- RAW DATA -
=== Begin Enclosure ===
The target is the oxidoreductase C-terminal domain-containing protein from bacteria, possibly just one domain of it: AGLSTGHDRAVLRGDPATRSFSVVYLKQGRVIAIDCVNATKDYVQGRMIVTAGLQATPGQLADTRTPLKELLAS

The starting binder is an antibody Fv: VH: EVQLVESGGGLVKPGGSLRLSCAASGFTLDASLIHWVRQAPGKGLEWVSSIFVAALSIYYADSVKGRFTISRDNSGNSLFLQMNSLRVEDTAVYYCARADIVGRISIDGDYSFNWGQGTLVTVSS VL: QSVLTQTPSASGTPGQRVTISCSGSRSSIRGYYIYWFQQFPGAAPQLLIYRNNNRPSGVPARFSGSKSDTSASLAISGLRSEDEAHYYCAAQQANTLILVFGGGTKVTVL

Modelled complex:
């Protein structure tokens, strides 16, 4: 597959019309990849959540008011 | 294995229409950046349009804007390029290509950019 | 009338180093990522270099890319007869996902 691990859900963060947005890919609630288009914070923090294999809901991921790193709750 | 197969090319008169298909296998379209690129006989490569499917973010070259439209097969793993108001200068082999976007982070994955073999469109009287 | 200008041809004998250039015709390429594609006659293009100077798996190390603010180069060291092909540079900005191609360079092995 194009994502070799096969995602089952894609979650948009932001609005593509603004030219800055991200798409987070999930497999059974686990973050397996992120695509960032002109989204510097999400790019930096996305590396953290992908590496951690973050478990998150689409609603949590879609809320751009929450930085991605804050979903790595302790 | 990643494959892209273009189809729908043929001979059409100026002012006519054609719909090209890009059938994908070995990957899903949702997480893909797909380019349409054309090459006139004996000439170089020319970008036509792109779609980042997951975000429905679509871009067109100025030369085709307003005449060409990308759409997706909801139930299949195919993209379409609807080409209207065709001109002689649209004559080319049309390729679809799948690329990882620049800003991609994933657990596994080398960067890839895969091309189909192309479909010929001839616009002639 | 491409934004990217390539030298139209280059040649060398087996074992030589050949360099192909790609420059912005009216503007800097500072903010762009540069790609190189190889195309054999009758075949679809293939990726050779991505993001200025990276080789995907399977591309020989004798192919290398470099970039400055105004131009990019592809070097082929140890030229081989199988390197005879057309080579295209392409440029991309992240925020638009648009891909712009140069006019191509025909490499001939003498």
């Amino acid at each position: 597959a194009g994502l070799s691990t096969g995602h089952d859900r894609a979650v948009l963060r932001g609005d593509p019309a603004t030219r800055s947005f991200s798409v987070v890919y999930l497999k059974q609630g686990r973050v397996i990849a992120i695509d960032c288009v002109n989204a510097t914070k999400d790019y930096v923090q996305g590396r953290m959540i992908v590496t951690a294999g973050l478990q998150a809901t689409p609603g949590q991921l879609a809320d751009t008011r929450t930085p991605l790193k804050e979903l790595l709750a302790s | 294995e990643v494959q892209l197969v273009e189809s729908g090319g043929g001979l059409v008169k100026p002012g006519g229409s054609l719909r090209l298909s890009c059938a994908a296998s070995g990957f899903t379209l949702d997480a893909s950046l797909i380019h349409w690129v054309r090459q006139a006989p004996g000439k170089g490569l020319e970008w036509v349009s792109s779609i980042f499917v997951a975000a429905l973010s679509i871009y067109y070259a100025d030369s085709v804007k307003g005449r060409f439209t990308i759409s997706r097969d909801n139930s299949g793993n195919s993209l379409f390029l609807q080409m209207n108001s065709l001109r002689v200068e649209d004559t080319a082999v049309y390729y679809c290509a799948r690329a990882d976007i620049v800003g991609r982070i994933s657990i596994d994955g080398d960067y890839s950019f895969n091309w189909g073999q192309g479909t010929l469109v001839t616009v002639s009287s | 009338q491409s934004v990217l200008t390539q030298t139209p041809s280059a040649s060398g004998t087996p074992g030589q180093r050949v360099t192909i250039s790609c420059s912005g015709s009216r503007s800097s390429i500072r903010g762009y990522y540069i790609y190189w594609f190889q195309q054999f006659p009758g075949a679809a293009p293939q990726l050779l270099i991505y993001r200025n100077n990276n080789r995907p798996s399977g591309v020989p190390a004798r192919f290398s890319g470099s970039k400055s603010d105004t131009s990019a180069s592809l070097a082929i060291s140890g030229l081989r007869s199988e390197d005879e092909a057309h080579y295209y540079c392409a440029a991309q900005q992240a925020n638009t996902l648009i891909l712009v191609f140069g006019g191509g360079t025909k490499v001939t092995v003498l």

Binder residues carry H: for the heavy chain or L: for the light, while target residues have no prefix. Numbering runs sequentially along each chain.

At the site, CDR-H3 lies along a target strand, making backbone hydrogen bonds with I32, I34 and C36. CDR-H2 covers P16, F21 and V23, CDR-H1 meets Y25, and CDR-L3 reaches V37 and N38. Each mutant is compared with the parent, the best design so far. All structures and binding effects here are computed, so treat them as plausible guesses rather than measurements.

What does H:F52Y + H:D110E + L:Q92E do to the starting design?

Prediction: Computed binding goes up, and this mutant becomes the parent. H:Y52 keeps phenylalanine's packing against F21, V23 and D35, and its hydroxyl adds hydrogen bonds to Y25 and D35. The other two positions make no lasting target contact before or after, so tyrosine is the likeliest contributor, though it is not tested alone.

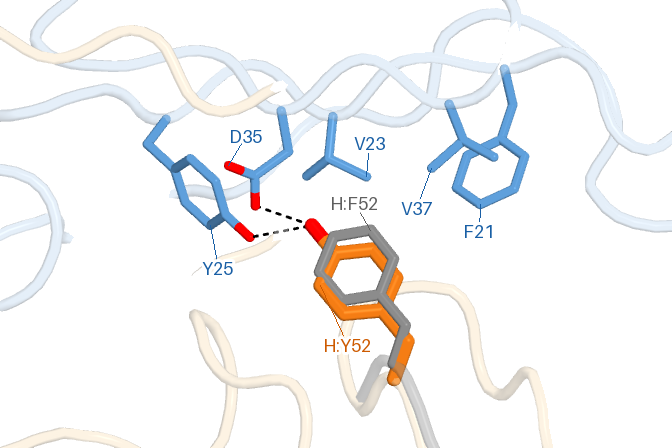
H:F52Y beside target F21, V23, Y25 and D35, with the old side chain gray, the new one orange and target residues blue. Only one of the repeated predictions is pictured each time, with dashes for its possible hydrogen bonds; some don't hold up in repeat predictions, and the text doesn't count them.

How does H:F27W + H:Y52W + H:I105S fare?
=== End Enclosure ===
- INSTRUCTIONS FOR THE TASK -
When a line holds the string "design", pull it out of the listing.

- TASK RESPONSE -
At the site, CDR-H3 lies along a target strand, making backbone hydrogen bonds with I32, I34 and C36. CDR-H2 covers P16, F21 and V23, CDR-H1 meets Y25, and CDR-L3 reaches V37 and N38. Each mutant is compared with the parent, the best design so far. All structures and binding effects here are computed, so treat them as plausible guesses rather than measurements.
What does H:F52Y + H:D110E + L:Q92E do to the starting design?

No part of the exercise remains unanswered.